Since November the 9th I have felt profound sadness and anger. My emotions are raw but not as a result of any political discourse. They are a result of the language and attitude of one individual and the group of people who are following him. It is a result of who we are about to put into the office of the President of the United States and those whom he is choosing to fill positions within his administration. They are a result of what these people represent and the lack of core human values they appear to not possess.

Since the election, I have read many articles and opinion pieces that espouse that we must work with those who will soon be taking the reins of power. Writers across the spectrum are saying that those individuals who voted for the President-Elect have simply expressed their grave concerns for our country. That these people have used their vote to express their concerns about losing their jobs and their culture. And, that we must accept the results of the election and move forward.
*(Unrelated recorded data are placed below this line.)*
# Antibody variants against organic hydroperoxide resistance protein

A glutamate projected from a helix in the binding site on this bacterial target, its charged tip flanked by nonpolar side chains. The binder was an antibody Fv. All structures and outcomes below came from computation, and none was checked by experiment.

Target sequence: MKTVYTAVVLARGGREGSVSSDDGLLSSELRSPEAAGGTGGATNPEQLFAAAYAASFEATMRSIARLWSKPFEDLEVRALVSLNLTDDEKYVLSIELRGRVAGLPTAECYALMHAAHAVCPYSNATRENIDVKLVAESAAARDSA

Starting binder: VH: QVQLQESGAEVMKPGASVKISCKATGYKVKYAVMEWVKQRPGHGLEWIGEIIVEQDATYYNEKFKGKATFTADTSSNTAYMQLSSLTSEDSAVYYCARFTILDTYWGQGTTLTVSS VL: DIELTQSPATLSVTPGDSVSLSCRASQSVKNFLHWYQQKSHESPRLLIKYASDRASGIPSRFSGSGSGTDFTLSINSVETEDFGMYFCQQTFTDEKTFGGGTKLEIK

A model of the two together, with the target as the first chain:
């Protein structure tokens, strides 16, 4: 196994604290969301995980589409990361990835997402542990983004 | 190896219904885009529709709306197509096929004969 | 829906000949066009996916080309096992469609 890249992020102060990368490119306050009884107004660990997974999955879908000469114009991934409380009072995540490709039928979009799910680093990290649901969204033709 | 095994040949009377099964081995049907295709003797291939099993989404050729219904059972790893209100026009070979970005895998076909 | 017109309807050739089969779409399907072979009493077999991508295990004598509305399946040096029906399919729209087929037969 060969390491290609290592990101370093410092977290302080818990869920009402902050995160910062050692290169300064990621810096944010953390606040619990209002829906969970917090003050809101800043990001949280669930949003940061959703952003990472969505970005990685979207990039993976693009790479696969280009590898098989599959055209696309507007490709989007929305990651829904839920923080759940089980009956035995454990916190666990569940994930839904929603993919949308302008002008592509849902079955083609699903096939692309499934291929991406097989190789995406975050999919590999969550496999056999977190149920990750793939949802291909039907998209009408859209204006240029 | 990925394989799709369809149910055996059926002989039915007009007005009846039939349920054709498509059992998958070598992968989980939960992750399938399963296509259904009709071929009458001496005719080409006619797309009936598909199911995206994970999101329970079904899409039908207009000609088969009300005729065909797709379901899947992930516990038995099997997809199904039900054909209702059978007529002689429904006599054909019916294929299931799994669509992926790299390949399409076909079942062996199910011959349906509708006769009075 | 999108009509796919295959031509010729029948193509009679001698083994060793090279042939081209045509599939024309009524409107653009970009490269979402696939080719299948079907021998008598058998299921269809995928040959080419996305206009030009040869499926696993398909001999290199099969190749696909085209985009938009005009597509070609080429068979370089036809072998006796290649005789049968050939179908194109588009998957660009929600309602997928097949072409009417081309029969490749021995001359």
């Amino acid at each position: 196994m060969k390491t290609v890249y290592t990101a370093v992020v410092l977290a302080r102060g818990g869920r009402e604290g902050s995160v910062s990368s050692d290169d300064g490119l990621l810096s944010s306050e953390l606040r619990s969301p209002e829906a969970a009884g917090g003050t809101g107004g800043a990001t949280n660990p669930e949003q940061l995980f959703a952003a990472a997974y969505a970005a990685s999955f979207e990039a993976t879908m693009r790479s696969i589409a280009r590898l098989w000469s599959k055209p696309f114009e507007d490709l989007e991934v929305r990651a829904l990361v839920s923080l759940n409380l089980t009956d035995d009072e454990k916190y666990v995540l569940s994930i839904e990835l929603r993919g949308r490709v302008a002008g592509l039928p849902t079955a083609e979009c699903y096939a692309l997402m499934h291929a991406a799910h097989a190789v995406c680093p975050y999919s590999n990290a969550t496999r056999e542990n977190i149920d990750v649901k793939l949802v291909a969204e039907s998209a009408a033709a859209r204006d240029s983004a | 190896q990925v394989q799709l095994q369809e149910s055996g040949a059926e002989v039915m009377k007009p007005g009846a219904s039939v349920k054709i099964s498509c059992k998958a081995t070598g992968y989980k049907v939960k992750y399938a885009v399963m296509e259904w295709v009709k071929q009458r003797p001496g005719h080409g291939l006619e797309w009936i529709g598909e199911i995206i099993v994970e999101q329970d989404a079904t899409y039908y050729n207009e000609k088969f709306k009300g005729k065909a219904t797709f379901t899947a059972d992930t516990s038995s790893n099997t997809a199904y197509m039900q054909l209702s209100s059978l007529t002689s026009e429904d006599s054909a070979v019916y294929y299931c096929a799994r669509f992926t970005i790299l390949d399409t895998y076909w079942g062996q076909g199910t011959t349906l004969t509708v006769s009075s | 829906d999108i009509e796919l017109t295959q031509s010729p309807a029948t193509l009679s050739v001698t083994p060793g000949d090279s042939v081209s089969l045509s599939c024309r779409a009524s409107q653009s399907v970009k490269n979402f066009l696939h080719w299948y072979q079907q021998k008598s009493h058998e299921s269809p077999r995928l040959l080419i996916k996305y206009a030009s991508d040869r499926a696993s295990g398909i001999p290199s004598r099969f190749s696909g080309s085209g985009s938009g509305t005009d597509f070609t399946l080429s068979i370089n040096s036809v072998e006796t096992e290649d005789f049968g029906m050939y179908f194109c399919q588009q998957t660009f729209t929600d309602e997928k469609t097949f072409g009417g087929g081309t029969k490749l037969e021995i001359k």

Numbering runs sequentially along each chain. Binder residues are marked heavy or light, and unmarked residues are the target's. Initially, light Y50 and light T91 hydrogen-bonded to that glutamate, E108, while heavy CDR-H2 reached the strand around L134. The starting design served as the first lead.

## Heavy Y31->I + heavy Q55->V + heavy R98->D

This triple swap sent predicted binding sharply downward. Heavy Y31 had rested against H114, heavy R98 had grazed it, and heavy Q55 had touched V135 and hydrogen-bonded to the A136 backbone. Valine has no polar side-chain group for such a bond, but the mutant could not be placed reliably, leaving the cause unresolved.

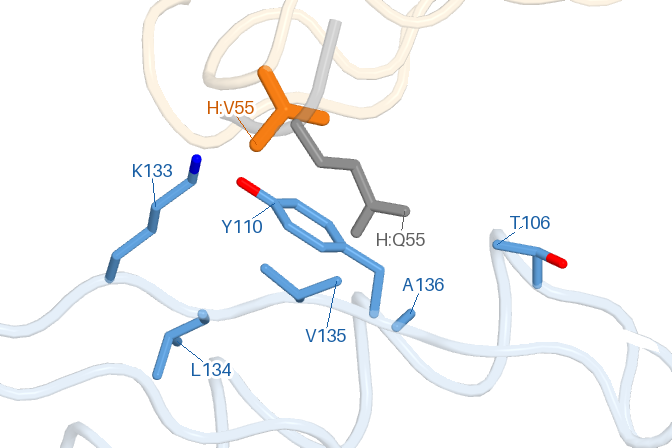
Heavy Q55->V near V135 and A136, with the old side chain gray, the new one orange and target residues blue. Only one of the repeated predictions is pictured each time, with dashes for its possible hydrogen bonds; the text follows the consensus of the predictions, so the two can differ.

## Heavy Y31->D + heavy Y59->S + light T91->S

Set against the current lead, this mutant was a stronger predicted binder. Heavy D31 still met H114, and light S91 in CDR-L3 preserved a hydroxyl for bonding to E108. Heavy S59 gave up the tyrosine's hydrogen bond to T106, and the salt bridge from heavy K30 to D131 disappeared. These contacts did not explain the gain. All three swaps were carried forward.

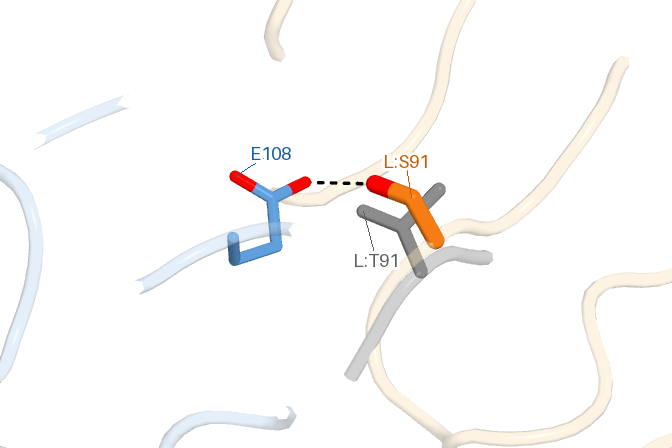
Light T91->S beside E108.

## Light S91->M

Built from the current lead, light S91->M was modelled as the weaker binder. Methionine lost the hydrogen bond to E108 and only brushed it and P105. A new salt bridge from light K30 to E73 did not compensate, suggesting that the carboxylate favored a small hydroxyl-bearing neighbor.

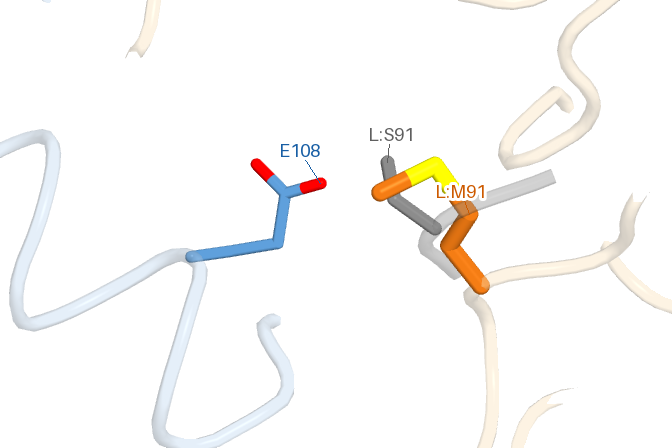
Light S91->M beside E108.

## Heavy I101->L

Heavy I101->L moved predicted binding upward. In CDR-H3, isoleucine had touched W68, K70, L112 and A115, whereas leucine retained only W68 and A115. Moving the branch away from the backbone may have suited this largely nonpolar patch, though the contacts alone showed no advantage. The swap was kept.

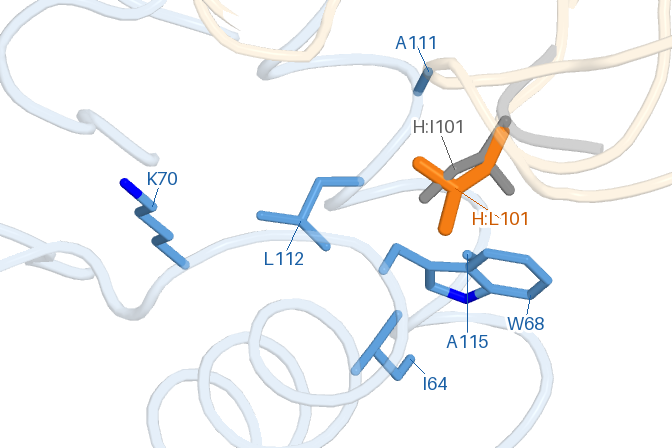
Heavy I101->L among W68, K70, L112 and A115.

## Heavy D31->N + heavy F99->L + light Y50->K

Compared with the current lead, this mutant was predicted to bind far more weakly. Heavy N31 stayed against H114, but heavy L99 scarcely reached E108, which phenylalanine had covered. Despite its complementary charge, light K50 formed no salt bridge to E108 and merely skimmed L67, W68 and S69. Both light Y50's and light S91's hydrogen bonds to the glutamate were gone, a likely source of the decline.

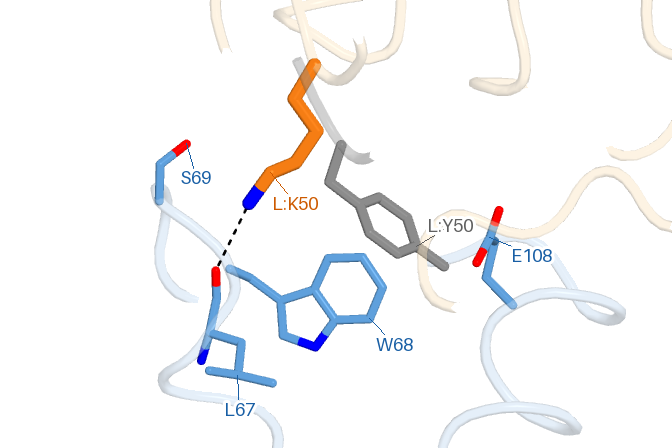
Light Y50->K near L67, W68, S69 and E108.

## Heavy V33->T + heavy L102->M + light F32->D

I agree with much of this. We have been losing jobs overseas and our culture is changing. It is true that we haven't done enough to reform our immigration policies and to stem the tide of incoming undocumented immigrants. It is true that we haven't done enough to craft trade agreements that are fair and that keep good jobs in this country. I understand all of these things and there are many, many more issues I most probably agree with. I want to tell all the people who have supported the President-Elect, I understand. I really do! I want those same things but, I also want an accepting and just society.

In the beginning of this post, I described for you the community that I grew up in and then I told you of my profound experiences upon leaving that community and entering a world that opened my eyes. Now, I tell you that I am profoundly grateful that I left that community. And this is why.

The community that I left, like many communities across the nation, was not really the nice place we all thought and believe that it was. It was a place that we really don't remember accurately and that we remember with false images. We don't look deeply  at our memories.  We no longer see the signs "Colored" and "White Only". In reality, it was a place of segregation and inequality. A place of happiness on one side and deplorable inexplicable pain on the other. I do not want to go back there in reality or spirit.

My disagreement and the disagreement that I believe millions of Americans have with the incoming administration is this. They appear to be blatantly and admittedly misogynistic, racist, homophobic and demonstrably unqualified to be in the positions they are being placed in. I simply cannot accept such people being in charge of my government. I cannot accept going back. I want to move forward to a nation that is inclusive in every way possible. I won't share my country with hate and the President-Elect and his staff is the personification of that.

Those Are The Sergeant Majors Thoughts On That.